Various phase transitions in a holographic p-wave superfluid model with nonlinear terms

Abstract

This study investigates various phase transitions, including those of 2nd, 1st, and 0th order, in a holographic p-wave superfluid model incorporating 4th- and 6th-order nonlinear terms with coefficients $λ$ and $τ$. We demonstrate that these nonlinear terms provide universal control over the phase transitions of the p-wave model, qualitatively consistent with findings in the holographic s-wave case.

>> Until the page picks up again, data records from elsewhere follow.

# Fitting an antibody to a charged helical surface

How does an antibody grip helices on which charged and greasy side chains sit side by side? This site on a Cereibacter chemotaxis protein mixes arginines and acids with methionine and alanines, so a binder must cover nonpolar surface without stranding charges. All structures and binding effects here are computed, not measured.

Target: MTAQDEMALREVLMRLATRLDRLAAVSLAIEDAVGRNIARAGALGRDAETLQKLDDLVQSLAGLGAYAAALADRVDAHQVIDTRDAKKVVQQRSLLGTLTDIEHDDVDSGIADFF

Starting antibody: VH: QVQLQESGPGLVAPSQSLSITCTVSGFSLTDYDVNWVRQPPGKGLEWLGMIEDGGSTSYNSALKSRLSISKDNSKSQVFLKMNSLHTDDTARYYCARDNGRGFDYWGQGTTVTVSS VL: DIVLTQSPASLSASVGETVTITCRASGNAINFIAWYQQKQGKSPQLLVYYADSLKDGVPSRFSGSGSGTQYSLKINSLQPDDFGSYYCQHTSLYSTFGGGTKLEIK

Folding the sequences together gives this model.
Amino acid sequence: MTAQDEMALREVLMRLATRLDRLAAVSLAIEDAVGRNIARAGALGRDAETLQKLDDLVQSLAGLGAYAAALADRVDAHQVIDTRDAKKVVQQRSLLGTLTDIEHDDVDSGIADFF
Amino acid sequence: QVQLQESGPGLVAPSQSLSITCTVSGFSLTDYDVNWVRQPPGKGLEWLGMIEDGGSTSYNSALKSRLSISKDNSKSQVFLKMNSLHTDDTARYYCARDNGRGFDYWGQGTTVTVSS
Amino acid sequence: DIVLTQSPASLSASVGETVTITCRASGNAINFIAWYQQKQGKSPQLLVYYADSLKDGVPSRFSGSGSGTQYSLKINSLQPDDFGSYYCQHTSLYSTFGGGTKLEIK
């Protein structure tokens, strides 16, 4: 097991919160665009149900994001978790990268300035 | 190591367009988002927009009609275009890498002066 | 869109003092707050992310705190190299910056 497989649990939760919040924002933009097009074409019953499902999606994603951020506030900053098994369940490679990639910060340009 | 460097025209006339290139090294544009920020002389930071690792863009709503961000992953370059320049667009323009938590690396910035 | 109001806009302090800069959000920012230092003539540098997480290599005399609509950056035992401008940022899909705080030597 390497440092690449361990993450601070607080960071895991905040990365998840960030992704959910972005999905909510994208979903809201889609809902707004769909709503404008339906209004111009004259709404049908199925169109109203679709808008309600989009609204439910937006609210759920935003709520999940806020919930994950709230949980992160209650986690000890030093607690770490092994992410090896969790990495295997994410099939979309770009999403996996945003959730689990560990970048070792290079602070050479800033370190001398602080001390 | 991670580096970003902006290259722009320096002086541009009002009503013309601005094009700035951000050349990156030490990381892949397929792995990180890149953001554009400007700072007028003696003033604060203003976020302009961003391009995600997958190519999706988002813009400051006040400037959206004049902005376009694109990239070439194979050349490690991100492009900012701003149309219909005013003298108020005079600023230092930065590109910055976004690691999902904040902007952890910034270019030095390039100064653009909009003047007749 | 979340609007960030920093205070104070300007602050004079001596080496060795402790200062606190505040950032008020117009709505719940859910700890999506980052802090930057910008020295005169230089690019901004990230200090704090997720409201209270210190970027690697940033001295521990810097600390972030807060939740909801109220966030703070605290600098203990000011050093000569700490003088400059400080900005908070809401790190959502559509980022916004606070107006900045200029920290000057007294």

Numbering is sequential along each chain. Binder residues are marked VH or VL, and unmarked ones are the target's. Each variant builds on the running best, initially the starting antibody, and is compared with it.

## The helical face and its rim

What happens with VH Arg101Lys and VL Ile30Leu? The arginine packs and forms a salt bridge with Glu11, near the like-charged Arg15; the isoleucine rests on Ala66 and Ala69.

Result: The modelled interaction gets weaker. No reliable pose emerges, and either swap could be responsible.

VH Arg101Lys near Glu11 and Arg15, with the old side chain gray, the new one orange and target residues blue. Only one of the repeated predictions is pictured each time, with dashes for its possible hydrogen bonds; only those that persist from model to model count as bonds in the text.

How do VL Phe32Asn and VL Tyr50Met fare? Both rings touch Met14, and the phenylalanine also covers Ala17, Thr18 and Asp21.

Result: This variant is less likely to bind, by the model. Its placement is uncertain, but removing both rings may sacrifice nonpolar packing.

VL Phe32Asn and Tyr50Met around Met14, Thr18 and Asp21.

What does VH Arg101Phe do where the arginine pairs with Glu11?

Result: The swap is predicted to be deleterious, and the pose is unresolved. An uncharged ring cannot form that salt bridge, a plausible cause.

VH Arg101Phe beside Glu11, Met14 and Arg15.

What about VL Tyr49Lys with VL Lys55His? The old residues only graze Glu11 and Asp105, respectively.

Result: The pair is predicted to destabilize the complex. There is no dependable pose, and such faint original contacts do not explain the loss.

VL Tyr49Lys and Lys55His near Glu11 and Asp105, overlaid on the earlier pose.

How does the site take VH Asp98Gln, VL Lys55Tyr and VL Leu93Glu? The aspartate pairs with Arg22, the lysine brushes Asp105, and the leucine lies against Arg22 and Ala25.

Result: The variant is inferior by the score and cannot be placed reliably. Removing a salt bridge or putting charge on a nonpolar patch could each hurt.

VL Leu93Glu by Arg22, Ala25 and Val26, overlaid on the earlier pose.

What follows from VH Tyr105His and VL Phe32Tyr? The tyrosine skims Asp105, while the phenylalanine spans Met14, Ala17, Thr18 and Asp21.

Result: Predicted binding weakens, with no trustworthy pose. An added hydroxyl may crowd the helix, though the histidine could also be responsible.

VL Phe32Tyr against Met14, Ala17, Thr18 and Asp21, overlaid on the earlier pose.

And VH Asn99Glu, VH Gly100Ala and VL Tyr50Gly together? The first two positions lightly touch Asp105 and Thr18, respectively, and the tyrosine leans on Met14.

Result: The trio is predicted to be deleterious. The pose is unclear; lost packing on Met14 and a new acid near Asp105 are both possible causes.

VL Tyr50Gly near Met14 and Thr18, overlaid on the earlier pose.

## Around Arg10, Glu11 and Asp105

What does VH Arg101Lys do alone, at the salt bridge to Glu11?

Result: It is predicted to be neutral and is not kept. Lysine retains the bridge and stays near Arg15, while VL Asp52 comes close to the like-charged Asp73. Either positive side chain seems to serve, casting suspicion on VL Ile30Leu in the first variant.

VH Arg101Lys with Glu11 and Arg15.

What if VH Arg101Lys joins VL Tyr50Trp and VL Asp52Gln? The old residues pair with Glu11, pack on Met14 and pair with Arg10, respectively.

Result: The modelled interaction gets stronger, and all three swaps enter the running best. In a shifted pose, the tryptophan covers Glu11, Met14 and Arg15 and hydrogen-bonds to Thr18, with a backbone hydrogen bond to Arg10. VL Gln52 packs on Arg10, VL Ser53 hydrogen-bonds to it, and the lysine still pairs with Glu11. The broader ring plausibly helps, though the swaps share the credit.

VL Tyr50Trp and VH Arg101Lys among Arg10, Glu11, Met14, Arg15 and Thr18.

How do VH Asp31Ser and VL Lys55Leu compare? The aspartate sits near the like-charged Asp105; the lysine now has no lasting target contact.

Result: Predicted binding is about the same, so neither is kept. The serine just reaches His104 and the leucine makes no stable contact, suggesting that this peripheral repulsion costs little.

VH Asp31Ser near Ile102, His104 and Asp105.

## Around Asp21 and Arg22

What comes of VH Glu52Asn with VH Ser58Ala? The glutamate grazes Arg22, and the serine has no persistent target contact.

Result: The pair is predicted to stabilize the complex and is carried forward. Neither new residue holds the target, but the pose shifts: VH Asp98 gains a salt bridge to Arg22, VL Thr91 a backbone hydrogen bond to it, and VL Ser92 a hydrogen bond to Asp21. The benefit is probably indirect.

By analyzing the condensate and free energy behavior across typical phase transitions, we quantitatively map out the $λ-τ$ parameter space that characterizes different transition types. For a slightly negative $λ$, we further establish a $τ-ρ$ phase diagram featuring a line of first-order phase transition points that terminates at a critical point, beyond which lies a supercritical region. Our results confirm the precise tunability of the p-wave superfluid phase transitions through $λ$ and $τ$. The comprehensive phase diagrams and quantitative transition criteria we provide offer a valuable resource for future studies.

Figures (6)

• Figure 1: The condensate (Left) and free energy (Right) of the second order phase transition with ($\lambda=\tau=0$). The blue solid line represents the (meta-)stable section of the normal solution while the blue dashed line represents the unstable section of the normal phase beyond the (quasi) critical point $\rho_c$. The solid green line represents the (meta-)stable p-wave superfluid phase. The black triangle indicates the location of the critical point with $\rho_c$ = 3.6496, where the branch of the superfluid phase is connected to the branch of the normal phase.
• Figure 2: The condensate (Left) and free energy (Right) of the zeroth- order phase transition with ($\lambda=-0.7,\tau=0$). The notion of the green and blue lines as well as the black triangle are used as the same as that int Figure \ref{['2nd']}. The solid red line represents the unstable section of the p-wave superfluid solutions, which is connected to the (meta-)stable section at turning point marked by the blue dot with $\rho_t=3.78444$.
• Figure 3: The condensate (Left) and free energy (Right) of the first- order phase transition with ($\lambda=-1.4,\tau=0.8$). The notion of the green and blue lines as well as the black triangle are used as the same as that int Figure \ref{['2nd']}. In this plot, the unstable section of the p-wave superfluid solutions marked by the solid red line is connected to the normal solution on the quasi critical point marked by the black triangle, and is connected to the (meta-)stable section marked by the solid green line on the turning point marked by the blue dot with $\rho_t=3.42887$.
• Figure 4: The condensate (Left) and free energy (Right) of the COW phase transition with $\lambda=-0.7$ and $\tau=0.14$. The notion of the green and blue lines as well as the black triangle are used as the same as that int Figure \ref{['2nd']}. The (meta-)stable section of the p-wave superfluid solutions marked by the solid green line is connected to the normal solution on the quasi critical point marked by the black triangle, and is connected to the unstable section marked by the solid red line on the 1st turning point marked by the blue dot with $\rho_{t1}=3.84522$. The other (meta-)stable section of the p-wave superfluid solutions marked by the solid cyan line is connected to the other side of the solid red line on the 2nd turning point marked by the green dot with $\rho_{t2}=3.71325$. The red dot with $\rho_T=3.78758$ mark the position of the first order phase transition between the two sections of superfluid solutions, which is identified by the intersection point of the free energy curve for the two sections of superfluid solutions.
• Figure 5: The $\tau-\rho$ parameter space for the various phase transitions. In this plot, the symbol "COW" stands for "cave of wind" phase transition and the symbol "NSSP" stands for "no stable superfluid phase". "2nd", "1st" and "0th" denote the parameter space of the first-order phase transitions, the second-order phase transitions, and the zeroth-order phase transitions, respectively.